Cleary, this broad definition:

* Will automatically apply to anyone with Alzheimer’s (meaning gramps will lose his gun collection);

* Will probably apply to troubled kids (in view of teenage suicide);

* Will probably apply to vets (in view of isolated instances of violence by returning soldiers).

Furthermore, under the “better safe than sorry” rule, professionals are increasingly being pushed to adjudicate patients as “dangerous” or “suicidal” in order to avoid blame, in the remote event that something goes wrong. And, in this regard it is significant that BATFE explicitly states that “danger” means any danger, not simply “imminent” or “substantial” danger….” [Emphasis added.]

It is hard to imagine a situation where a psychologist would certify that there is absolutely no danger whatsoever.

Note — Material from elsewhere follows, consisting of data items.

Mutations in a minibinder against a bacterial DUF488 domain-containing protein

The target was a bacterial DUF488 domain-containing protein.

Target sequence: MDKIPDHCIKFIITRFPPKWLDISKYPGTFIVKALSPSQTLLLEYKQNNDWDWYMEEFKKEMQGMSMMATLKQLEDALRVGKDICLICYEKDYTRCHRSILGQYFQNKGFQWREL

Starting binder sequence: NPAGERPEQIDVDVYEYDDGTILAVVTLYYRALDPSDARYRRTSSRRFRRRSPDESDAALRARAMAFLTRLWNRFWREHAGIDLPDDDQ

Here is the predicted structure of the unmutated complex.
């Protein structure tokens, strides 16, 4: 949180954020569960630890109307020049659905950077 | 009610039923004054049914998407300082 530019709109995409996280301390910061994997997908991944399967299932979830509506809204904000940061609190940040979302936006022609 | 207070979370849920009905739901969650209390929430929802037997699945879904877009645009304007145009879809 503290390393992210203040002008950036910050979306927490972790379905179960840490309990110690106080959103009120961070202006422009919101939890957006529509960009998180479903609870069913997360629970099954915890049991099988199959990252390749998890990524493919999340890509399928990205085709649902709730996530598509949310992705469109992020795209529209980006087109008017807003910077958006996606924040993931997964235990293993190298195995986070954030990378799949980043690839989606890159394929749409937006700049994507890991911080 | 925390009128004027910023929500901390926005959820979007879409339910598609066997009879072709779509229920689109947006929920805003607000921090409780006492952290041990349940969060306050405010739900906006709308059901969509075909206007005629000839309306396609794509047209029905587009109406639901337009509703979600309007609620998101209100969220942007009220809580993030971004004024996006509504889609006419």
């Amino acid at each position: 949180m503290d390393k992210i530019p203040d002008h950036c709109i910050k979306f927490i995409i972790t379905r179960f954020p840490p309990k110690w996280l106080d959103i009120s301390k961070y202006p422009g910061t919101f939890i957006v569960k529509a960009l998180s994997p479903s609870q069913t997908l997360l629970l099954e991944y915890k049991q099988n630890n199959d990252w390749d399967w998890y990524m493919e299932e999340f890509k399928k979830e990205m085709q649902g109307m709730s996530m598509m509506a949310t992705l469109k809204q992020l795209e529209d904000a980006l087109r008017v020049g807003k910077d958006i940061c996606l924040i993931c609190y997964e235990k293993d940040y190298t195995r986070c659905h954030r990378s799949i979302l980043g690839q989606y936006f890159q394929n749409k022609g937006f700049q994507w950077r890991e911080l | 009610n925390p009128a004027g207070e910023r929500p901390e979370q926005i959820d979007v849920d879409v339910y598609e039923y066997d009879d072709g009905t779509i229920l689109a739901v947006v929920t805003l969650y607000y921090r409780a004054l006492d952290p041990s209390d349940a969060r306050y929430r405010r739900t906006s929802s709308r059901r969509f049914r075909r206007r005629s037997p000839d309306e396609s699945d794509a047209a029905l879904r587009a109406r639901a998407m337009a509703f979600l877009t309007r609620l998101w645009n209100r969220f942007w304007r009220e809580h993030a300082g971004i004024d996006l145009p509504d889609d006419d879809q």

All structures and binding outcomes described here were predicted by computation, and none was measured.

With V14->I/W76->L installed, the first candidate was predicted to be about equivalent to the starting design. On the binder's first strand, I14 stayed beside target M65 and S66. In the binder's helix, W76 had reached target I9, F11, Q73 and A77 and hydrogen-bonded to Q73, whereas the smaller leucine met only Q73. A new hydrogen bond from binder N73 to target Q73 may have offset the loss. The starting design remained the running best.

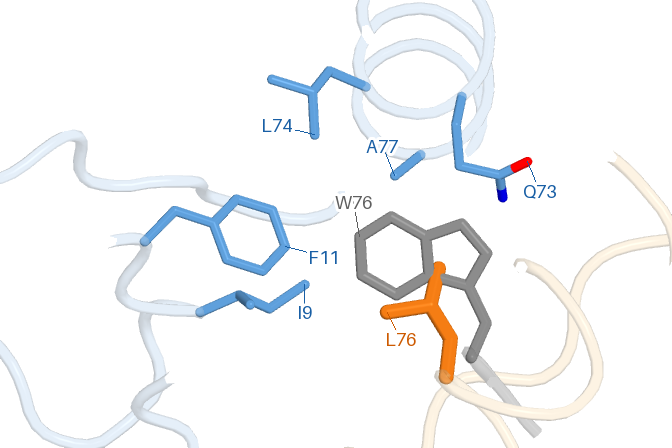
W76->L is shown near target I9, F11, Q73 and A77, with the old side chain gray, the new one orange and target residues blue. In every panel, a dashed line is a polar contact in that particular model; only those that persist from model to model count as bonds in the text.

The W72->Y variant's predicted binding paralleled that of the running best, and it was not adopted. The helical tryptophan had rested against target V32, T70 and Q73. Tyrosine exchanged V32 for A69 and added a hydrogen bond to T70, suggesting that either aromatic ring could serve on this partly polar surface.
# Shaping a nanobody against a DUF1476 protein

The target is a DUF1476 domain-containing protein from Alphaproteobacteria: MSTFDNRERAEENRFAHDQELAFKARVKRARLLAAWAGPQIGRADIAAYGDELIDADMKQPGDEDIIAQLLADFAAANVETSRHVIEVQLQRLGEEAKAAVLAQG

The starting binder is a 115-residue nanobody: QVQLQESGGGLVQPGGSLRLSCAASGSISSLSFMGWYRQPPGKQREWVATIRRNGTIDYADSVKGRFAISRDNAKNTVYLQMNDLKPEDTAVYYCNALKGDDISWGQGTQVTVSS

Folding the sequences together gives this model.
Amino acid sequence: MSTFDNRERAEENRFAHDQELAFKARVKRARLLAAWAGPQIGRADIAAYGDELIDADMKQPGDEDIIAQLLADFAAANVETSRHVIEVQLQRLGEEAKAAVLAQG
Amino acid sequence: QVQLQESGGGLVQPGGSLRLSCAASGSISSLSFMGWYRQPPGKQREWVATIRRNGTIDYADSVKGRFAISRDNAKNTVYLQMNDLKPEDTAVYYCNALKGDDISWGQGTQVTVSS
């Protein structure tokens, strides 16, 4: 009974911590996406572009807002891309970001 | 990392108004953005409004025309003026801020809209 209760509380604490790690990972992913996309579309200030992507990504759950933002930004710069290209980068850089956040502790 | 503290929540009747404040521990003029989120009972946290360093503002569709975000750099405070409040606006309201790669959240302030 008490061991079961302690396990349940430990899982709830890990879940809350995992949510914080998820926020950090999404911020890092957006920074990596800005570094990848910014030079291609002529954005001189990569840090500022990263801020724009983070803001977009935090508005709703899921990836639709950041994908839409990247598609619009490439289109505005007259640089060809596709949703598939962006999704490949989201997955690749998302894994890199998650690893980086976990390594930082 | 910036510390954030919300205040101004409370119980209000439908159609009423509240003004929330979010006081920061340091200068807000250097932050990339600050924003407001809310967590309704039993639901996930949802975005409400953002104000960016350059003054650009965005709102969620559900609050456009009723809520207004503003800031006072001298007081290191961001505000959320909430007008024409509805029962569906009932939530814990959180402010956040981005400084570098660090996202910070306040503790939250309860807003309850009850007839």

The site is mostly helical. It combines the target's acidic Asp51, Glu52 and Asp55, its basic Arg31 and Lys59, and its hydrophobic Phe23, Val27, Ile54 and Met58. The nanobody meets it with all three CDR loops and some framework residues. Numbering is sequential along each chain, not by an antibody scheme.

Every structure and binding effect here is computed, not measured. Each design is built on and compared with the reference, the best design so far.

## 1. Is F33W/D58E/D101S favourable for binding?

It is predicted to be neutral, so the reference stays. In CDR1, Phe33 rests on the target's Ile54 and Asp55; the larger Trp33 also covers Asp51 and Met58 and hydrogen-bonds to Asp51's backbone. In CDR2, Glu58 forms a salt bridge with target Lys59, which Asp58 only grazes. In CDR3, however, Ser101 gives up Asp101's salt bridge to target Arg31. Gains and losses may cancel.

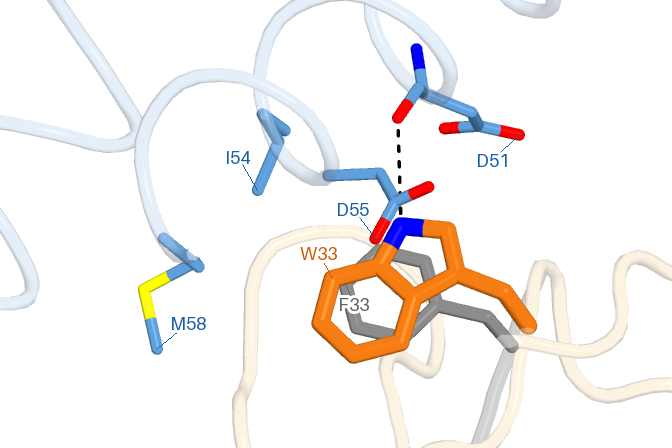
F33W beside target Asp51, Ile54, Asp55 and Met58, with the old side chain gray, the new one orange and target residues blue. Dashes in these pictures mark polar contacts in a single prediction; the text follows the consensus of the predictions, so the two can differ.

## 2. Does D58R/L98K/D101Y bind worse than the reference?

Both BATFE and the statute talk about commitment to a mental “institution” — although BATFE, in its May 9 letter leaves open the possibility that commitment for outpatient treatment would even qualify.

But, whatever BATFE says, it is significant that Virginia, which submits more records on its disabled citizens to the FBI than any other state — but was unable to stop Cho — has now taken unilateral action to apply 922 (g) (4) to “outpatient” as well as “inpatient” referrals — thereby completing the final link on the chain necessary to declare Alec Baldwin a prohibited person.

This means that — in Virginia and any other state which chooses to do so — “commitment” can mean simply ordering a person to see a psychologist for evaluation.

Virginia had already worded its state gun forms to disqualify a person who is “incapacitated” (as opposed to a “mental defective”) — a term broader in some respects than BATFE’s definition.

But, by the stroke of a pen, governor Kaine also expanded the records which he would turn over to the FBI from persons “committed [to a] “mental institution” to persons “committed” for outpatient treatment. In press accounts, he made it clear that this applied to anyone ordered to see a psychologist or psychiatrist. And, while the first operative sentence of the executive order refers to commitment procedures under section 37.2-817 of Virginia law, subsequent language requiring the Virginia State Police to “request copies of orders both for involuntary inpatient and involuntary outpatient care from the appropriate district court” aren’t explicitly tied to the commitment provisions.


In its May 9 letter, BATFE does, to its credit, emphasize the importance of giving due process to persons whose names are submitted pursuant to (g) (4).

Thus, a person who is entitled to due process — and who does not receive due process — may be able to challenge his inclusion in the list of prohibited persons.

But this proviso takes us only so far.

The courts have found that a juvenile has few, in any, due process rights at all. The same is, increasingly, true of persons who are held by police for evaluation. I can say from experience that, in many places, a senior can be declared incompetent in, at most, a “star chamber” ex parte proceeding — and possibly by a simple petition without notifying family or giving the senior an attorney. Finally, a patient who is civilly committed by his own psychologist may also, depending on state law, have limited rights.